THE PROBLEM - All that is needed is each line of the entries holding the word "none", copied as it stands.

++++ MATERIAL PROVIDED

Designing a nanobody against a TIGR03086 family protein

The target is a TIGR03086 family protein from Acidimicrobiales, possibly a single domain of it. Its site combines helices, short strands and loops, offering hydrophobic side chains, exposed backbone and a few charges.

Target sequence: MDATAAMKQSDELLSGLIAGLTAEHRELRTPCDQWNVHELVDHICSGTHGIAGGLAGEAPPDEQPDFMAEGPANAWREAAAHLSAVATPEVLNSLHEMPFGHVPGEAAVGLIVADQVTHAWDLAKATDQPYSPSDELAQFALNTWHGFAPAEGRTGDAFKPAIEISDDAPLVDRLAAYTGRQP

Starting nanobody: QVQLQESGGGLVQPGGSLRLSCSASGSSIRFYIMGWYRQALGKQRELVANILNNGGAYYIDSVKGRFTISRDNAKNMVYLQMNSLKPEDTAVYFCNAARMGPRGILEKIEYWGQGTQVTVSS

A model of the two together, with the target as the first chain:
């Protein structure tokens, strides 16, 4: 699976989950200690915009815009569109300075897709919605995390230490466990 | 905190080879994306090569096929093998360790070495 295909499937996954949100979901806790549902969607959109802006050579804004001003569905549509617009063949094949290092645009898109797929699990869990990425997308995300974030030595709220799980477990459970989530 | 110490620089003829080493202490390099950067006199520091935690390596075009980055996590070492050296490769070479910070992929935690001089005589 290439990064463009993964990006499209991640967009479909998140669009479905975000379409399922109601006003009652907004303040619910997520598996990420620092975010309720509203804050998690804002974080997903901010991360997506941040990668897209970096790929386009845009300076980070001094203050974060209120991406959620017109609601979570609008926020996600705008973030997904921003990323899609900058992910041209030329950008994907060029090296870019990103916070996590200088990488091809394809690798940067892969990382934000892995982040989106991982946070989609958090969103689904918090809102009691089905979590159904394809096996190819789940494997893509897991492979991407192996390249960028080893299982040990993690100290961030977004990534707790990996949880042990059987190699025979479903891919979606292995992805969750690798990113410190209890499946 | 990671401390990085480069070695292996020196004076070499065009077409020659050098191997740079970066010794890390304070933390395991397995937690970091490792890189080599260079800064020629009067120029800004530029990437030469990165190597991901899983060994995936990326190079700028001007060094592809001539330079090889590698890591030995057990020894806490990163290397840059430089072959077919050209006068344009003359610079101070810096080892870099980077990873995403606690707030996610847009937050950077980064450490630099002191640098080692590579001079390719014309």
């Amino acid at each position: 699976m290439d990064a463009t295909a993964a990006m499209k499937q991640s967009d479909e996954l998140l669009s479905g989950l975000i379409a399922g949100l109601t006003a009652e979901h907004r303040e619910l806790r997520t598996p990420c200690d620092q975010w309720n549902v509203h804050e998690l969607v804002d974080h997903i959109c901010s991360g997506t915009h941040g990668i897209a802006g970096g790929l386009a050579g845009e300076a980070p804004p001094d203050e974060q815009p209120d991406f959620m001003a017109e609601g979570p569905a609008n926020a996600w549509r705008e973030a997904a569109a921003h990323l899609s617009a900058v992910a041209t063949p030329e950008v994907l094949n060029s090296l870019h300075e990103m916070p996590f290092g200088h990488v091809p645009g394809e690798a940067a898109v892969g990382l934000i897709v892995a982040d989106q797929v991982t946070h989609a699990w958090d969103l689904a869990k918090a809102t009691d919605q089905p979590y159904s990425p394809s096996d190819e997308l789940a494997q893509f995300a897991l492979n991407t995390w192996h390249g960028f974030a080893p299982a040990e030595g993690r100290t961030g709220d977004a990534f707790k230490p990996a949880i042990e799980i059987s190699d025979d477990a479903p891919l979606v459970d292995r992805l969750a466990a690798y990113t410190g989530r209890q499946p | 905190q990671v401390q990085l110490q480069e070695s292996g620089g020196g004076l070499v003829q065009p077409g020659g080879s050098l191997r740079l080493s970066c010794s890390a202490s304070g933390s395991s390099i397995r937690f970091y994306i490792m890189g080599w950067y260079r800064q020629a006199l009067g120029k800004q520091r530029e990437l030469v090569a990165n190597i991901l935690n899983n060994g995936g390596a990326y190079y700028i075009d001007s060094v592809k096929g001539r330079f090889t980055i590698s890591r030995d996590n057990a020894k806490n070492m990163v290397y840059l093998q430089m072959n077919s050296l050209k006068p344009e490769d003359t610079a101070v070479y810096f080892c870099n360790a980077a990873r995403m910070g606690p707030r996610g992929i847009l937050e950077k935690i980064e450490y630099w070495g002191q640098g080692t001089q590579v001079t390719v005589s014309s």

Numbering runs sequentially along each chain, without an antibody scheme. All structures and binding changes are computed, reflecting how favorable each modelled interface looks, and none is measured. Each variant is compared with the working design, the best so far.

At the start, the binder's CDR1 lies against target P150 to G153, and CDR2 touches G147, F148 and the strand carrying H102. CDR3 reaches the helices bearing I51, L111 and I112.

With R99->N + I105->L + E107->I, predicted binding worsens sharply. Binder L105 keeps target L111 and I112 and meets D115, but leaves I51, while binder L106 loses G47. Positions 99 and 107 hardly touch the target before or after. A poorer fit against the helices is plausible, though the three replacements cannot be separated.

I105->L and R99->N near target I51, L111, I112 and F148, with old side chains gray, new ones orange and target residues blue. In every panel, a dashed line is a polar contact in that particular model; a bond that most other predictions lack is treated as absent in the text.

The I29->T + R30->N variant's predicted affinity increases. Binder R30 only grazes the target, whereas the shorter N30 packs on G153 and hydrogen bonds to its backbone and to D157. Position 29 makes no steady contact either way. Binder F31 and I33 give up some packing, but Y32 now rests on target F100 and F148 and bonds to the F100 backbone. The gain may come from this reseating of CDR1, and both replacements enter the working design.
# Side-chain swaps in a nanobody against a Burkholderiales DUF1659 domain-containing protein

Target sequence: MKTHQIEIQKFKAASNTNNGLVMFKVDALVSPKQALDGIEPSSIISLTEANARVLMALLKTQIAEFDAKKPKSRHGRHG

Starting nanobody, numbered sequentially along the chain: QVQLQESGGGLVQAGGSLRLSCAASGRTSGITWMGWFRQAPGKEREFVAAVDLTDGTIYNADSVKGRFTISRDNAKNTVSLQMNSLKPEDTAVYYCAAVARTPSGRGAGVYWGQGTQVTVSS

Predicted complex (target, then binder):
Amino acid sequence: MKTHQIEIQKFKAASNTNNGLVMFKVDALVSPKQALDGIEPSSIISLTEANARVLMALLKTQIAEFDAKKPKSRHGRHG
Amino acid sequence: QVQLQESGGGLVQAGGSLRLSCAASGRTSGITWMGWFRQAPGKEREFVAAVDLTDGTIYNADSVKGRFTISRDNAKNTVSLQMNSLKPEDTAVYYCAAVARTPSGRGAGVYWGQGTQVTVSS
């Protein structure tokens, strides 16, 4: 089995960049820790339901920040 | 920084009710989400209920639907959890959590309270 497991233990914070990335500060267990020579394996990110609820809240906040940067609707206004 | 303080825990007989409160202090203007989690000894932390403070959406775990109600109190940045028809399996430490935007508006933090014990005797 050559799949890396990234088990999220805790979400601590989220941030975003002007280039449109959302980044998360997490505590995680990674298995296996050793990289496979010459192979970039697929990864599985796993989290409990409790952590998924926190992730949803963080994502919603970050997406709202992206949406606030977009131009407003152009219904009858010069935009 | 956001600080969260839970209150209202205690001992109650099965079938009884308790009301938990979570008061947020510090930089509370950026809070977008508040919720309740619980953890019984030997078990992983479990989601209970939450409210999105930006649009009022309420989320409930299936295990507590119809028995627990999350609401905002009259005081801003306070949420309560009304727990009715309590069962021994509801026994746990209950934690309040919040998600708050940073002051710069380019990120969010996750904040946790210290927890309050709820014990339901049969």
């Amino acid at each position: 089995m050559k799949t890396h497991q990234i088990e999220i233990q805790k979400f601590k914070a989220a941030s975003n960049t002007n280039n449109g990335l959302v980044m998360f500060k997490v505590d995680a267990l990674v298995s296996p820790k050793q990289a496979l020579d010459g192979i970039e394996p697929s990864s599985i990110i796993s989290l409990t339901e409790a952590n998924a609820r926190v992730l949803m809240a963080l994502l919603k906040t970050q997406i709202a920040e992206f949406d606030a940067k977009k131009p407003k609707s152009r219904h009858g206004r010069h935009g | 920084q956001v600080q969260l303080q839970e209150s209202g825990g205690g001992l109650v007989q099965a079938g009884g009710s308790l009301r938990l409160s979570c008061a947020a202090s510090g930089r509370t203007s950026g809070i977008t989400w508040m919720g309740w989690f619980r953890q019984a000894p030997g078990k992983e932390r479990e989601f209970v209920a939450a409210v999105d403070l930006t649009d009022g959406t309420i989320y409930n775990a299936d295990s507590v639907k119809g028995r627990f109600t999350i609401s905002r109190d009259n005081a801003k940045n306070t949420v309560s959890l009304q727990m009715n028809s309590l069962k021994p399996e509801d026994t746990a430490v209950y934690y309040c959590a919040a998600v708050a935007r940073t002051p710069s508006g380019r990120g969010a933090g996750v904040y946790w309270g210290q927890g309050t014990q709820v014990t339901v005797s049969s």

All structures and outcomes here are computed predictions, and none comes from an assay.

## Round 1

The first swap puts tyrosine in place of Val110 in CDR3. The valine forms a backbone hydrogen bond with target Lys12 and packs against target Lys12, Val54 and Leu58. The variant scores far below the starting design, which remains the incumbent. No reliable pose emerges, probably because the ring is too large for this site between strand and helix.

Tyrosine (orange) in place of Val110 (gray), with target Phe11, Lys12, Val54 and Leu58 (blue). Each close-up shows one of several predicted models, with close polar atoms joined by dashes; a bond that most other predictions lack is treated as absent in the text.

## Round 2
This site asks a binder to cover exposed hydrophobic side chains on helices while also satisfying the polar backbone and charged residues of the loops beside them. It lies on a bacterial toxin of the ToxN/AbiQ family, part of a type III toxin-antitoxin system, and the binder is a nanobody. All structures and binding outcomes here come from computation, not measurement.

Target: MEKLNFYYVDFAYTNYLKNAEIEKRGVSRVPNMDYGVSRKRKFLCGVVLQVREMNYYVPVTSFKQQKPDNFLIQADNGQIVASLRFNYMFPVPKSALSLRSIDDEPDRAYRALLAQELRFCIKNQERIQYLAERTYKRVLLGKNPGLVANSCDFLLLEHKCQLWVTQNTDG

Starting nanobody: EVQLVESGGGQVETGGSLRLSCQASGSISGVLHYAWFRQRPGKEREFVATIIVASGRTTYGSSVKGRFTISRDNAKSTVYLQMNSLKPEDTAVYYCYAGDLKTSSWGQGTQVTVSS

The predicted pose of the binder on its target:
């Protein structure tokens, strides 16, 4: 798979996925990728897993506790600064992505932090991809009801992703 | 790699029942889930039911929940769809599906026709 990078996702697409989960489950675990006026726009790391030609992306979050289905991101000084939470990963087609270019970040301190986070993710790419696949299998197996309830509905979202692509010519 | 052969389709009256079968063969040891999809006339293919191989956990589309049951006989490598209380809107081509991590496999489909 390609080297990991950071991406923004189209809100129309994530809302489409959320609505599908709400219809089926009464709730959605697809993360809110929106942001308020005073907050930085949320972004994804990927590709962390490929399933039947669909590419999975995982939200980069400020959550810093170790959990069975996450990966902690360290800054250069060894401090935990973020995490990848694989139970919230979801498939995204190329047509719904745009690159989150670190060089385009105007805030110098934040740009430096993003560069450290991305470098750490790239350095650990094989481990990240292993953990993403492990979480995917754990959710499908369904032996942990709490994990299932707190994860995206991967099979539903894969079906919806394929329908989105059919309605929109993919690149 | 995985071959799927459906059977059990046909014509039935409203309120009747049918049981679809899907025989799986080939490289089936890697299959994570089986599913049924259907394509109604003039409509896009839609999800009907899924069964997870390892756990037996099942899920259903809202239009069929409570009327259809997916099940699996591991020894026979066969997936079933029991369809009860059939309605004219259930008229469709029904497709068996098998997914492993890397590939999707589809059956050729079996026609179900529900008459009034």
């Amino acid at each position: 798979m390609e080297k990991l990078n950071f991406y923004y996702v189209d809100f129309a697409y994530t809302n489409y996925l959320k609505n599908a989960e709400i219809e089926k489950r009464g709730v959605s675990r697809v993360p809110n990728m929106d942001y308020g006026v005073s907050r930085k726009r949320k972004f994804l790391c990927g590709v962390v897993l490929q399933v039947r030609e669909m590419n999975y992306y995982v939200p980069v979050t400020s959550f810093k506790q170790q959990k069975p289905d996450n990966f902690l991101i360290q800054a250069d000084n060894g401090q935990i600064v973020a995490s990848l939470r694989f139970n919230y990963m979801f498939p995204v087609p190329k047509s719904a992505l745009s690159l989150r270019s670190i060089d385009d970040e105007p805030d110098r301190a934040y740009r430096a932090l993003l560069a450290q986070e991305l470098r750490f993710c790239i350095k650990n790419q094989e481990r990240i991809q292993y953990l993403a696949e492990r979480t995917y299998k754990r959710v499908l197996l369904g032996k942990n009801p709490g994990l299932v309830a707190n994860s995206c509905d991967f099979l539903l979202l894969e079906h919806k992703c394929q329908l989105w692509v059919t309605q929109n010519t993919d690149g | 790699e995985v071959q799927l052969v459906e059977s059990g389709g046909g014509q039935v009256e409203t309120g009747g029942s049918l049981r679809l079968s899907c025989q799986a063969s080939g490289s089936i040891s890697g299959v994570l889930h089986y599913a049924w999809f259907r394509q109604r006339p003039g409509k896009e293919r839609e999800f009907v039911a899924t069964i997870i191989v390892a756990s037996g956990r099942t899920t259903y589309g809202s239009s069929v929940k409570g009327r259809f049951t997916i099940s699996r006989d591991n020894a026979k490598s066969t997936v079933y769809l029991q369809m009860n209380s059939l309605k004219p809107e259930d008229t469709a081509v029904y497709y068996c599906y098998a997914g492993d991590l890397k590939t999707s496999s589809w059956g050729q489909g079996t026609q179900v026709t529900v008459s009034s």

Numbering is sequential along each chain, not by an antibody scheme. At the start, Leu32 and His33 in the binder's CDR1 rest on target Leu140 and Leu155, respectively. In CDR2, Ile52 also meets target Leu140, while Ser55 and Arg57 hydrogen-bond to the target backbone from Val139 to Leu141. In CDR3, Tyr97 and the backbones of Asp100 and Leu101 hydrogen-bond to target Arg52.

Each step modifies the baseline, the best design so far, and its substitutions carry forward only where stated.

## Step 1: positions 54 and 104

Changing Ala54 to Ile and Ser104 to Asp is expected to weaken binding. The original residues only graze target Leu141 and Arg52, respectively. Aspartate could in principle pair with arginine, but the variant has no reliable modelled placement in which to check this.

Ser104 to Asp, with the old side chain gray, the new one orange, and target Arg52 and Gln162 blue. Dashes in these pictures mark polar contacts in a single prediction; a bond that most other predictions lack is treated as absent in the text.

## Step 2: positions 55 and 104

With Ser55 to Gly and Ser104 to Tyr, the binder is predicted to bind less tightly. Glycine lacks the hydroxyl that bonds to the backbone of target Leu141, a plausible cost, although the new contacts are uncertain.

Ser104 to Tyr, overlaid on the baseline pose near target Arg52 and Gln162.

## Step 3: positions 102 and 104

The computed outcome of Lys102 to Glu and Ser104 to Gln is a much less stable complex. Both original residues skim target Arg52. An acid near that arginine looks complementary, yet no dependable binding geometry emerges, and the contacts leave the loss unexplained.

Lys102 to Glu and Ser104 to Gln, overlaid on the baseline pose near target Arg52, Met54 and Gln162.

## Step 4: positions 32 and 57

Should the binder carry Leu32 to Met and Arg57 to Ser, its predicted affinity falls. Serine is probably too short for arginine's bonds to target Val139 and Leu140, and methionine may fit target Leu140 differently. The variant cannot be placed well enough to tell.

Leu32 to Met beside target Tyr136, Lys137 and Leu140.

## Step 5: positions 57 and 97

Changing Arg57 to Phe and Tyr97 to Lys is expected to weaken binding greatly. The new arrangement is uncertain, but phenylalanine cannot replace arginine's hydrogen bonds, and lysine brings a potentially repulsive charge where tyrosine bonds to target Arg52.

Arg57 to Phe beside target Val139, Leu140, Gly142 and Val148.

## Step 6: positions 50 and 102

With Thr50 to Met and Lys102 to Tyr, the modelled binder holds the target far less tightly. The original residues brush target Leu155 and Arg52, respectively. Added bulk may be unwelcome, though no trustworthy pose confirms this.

++++++++

SOLUTION TO THIS TASK -
Numbering runs sequentially along each chain, without an antibody scheme. All structures and binding changes are computed, reflecting how favorable each modelled interface looks, and none is measured. Each variant is compared with the working design, the best so far.
All structures and outcomes here are computed predictions, and none comes from an assay.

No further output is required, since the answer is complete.